WHAT THIS TASK INVOLVES
Each line in the records that mentions the word "design" needs to be listed.

[Stored dataset items]
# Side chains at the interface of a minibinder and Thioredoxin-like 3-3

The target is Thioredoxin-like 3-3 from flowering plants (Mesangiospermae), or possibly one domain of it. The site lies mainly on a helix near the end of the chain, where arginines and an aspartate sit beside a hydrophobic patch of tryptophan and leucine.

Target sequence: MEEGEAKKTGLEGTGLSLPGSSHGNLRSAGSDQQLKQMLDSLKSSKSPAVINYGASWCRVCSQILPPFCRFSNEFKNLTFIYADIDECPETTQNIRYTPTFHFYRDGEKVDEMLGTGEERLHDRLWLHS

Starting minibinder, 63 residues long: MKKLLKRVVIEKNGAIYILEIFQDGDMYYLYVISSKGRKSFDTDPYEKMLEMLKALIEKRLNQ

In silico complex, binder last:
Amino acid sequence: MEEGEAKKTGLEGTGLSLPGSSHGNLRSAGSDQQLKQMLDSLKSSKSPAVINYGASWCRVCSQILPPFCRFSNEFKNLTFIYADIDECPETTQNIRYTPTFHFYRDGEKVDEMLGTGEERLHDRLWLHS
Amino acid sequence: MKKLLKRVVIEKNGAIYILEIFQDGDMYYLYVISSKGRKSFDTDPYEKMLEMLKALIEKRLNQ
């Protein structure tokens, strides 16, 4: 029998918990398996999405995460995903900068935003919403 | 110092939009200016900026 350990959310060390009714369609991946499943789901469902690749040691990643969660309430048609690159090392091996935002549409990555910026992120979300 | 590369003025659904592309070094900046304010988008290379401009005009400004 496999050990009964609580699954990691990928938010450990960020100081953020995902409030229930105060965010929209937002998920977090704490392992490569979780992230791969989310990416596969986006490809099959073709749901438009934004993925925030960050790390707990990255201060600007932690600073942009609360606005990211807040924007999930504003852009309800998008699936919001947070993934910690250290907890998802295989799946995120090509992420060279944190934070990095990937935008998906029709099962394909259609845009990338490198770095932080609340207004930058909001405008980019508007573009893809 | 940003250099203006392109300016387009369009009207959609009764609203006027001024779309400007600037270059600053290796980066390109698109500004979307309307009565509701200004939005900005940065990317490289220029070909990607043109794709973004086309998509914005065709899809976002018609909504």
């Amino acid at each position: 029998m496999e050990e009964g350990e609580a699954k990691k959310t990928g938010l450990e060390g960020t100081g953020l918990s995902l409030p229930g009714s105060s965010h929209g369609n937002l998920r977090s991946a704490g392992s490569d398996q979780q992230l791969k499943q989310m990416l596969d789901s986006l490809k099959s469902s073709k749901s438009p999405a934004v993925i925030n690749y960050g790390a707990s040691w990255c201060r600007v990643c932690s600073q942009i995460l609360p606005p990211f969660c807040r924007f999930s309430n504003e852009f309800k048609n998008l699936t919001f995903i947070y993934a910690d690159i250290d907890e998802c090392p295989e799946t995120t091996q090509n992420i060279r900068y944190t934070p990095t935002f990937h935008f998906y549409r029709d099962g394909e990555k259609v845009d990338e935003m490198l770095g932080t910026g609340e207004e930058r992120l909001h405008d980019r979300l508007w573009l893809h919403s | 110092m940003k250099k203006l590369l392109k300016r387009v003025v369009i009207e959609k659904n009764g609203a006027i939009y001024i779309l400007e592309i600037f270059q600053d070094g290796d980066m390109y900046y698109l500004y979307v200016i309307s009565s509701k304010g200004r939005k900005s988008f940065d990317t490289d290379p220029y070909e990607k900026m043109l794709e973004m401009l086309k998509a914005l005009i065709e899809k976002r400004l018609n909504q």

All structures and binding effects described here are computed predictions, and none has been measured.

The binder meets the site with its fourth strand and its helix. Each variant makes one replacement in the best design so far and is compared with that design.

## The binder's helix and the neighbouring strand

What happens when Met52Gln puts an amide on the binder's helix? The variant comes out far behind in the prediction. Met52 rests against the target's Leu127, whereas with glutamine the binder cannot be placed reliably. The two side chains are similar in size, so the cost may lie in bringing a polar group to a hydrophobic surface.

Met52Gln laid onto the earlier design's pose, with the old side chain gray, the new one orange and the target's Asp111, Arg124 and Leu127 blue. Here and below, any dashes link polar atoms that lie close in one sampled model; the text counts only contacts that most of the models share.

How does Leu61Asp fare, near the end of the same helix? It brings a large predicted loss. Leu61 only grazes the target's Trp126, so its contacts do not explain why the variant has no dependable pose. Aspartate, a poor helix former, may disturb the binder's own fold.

RESPONSE
The binder meets the site with its fourth strand and its helix. Each variant makes one replacement in the best design so far and is compared with that design.
Met52Gln laid onto the earlier design's pose, with the old side chain gray, the new one orange and the target's Asp111, Arg124 and Leu127 blue. Here and below, any dashes link polar atoms that lie close in one sampled model; the text counts only contacts that most of the models share.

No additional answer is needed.